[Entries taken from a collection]
----

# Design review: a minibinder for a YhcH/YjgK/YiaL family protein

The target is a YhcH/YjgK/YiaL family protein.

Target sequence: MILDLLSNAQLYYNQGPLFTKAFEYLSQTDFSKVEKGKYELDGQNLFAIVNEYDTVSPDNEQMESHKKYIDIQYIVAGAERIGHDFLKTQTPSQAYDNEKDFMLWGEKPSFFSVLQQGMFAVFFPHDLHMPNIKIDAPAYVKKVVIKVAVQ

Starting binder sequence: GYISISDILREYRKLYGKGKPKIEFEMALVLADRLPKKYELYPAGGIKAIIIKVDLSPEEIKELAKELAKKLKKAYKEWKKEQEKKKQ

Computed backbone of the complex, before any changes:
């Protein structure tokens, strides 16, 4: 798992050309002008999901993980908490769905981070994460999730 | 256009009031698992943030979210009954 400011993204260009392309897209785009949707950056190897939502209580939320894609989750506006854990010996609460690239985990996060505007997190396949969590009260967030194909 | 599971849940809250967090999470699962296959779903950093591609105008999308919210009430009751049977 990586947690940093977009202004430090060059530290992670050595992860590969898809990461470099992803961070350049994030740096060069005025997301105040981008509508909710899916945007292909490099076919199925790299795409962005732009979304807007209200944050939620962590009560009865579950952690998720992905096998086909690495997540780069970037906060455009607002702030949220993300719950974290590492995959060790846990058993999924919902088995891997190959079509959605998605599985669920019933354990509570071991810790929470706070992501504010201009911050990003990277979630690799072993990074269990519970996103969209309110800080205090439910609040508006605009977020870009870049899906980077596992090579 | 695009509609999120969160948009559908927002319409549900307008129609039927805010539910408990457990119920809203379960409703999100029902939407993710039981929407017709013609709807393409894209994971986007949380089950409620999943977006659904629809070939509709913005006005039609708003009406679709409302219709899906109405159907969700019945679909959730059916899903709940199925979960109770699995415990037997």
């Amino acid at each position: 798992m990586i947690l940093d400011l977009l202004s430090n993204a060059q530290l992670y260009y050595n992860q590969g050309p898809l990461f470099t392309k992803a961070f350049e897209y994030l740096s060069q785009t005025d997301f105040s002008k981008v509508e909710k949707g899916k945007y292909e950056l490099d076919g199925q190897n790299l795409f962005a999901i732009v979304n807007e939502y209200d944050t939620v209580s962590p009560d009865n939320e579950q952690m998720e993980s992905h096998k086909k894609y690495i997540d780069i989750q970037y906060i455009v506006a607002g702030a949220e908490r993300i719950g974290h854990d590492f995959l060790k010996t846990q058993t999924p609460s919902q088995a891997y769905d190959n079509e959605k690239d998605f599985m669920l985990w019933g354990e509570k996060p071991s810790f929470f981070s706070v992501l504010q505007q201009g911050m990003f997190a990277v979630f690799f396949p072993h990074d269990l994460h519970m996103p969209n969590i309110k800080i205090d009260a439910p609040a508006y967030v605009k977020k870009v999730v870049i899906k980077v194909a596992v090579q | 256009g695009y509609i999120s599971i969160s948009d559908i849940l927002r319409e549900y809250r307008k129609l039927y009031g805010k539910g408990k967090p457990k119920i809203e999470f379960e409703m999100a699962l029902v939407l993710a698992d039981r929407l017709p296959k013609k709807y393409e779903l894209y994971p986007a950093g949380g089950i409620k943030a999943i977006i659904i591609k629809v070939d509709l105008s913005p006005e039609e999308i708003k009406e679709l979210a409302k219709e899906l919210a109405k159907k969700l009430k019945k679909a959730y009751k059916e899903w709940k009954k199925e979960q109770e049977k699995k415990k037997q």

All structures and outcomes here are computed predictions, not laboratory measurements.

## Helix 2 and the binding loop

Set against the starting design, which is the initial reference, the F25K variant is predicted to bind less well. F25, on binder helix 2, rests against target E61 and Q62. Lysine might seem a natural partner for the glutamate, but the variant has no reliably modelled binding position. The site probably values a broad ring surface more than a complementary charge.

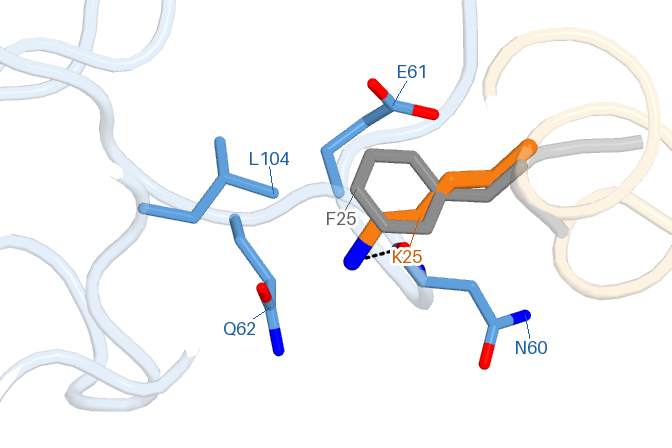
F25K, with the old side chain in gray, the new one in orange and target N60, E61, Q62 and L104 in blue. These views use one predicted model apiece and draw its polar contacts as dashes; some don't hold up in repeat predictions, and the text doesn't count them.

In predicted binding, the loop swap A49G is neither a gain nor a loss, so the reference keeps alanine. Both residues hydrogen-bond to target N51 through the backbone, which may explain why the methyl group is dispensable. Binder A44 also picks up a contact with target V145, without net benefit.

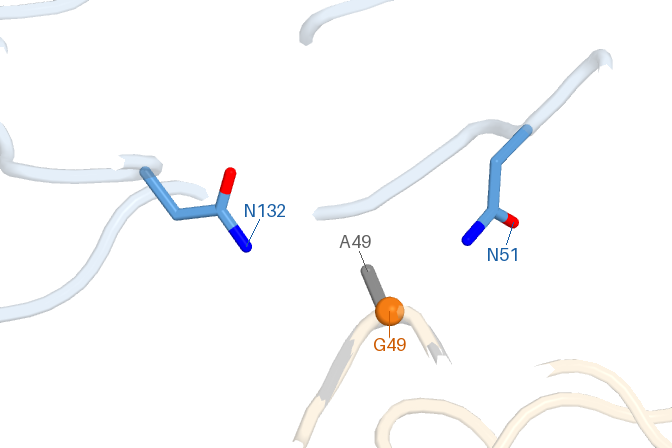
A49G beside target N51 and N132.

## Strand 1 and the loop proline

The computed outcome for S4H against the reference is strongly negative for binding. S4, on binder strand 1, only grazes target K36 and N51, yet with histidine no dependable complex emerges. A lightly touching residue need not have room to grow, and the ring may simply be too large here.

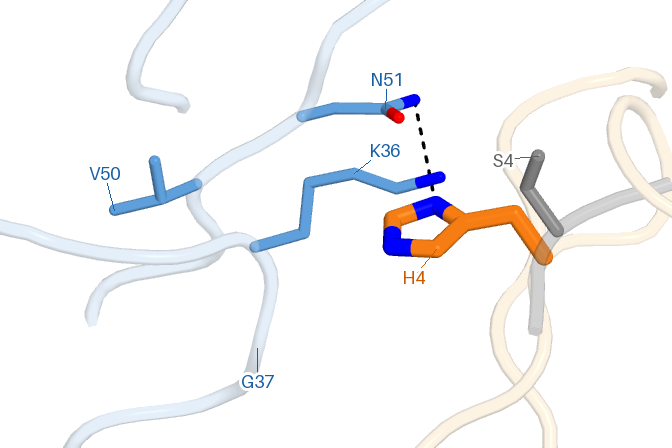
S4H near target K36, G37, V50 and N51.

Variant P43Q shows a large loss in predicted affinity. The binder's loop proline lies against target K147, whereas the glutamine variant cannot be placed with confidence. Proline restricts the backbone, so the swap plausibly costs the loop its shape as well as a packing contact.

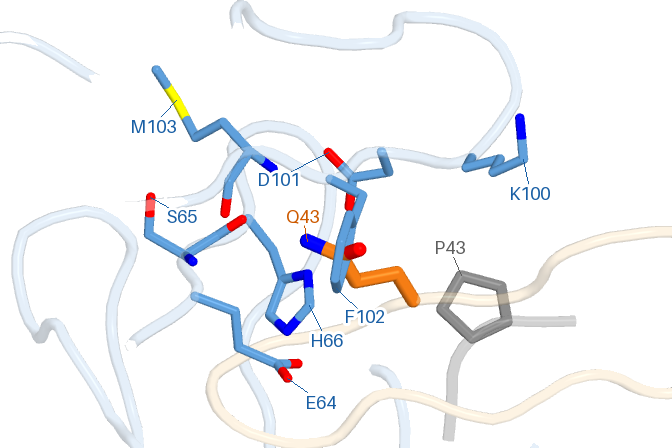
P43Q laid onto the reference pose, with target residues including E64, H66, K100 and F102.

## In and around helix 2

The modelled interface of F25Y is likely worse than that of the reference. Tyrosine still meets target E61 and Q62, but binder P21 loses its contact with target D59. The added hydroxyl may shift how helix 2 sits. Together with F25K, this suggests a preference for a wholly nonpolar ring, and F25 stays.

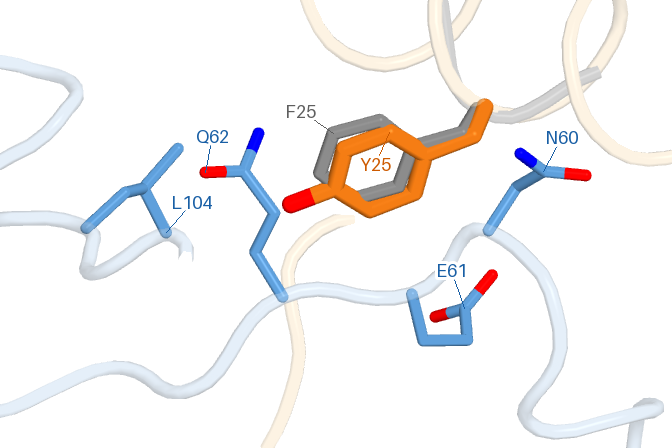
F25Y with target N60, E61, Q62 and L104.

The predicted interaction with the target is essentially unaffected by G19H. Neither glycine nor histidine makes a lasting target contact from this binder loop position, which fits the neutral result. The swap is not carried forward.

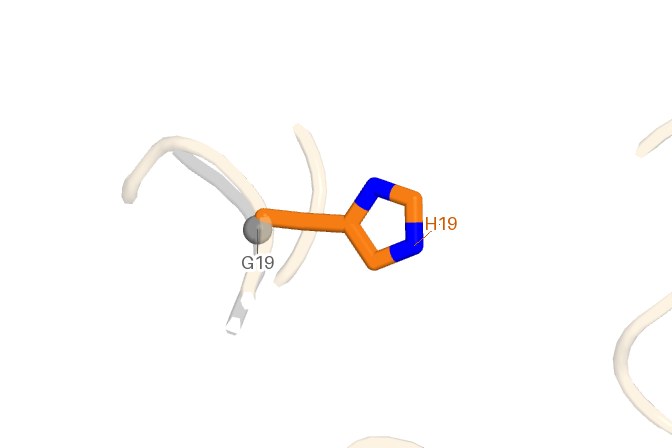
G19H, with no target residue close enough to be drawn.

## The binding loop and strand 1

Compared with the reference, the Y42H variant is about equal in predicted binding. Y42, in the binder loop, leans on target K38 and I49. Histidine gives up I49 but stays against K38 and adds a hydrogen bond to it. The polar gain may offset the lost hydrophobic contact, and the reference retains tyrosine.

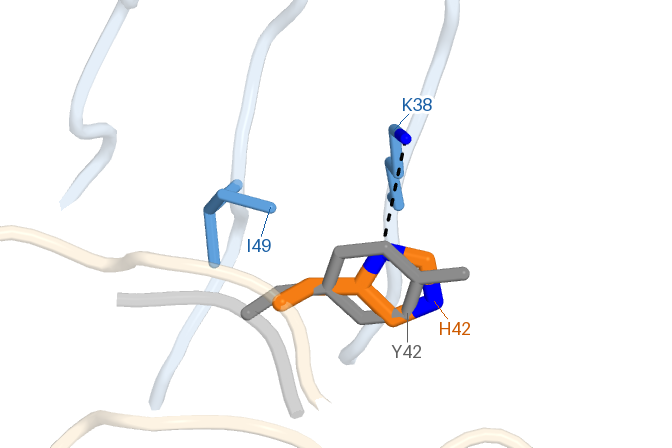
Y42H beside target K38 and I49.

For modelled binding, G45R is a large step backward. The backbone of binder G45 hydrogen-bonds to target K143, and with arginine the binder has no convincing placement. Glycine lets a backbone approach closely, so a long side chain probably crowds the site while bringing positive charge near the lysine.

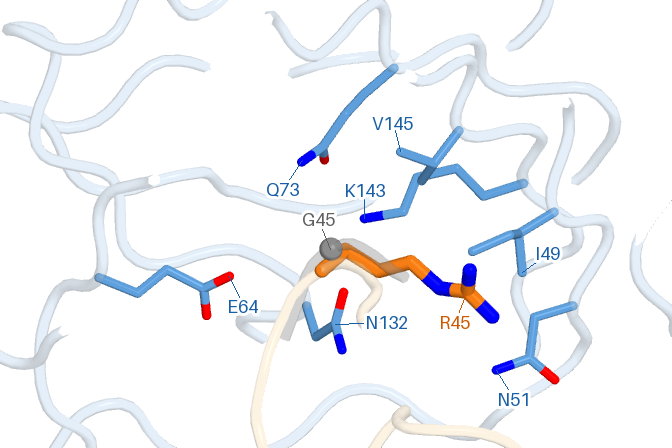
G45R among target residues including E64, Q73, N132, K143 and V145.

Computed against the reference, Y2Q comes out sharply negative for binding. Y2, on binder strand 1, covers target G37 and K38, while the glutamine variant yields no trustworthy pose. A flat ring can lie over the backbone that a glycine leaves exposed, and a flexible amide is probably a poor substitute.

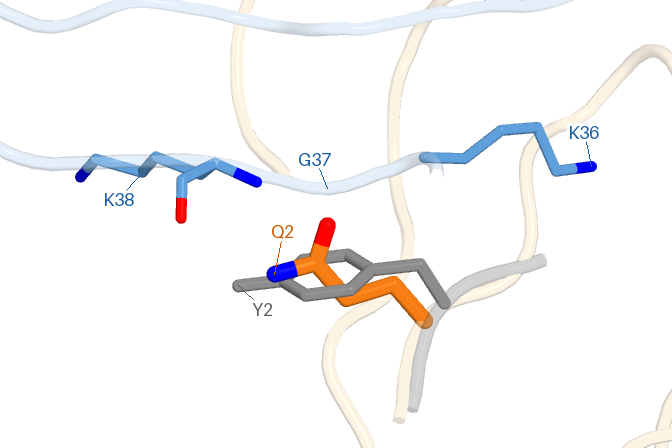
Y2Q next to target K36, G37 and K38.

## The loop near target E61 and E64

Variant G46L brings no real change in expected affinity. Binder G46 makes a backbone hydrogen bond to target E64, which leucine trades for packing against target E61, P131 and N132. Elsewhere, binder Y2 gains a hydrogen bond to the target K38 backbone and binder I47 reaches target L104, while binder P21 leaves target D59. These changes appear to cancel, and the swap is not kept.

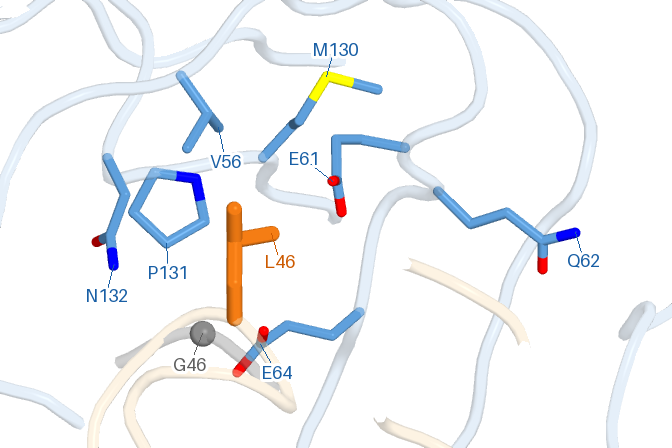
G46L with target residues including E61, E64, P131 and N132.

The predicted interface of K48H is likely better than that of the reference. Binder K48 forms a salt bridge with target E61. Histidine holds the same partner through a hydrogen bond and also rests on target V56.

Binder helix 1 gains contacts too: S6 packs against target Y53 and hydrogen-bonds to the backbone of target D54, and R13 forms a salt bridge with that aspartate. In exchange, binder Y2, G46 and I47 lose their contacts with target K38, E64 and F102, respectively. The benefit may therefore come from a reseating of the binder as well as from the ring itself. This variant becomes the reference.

----

Your answer must be the exact lines from the records above, from the one containing "## In and around helix 2" through the one containing "F25Y with target N60, E61, Q62 and L104.", both included, with every picture left out.

## In and around helix 2

The modelled interface of F25Y is likely worse than that of the reference. Tyrosine still meets target E61 and Q62, but binder P21 loses its contact with target D59. The added hydroxyl may shift how helix 2 sits. Together with F25K, this suggests a preference for a wholly nonpolar ring, and F25 stays.

F25Y with target N60, E61, Q62 and L104.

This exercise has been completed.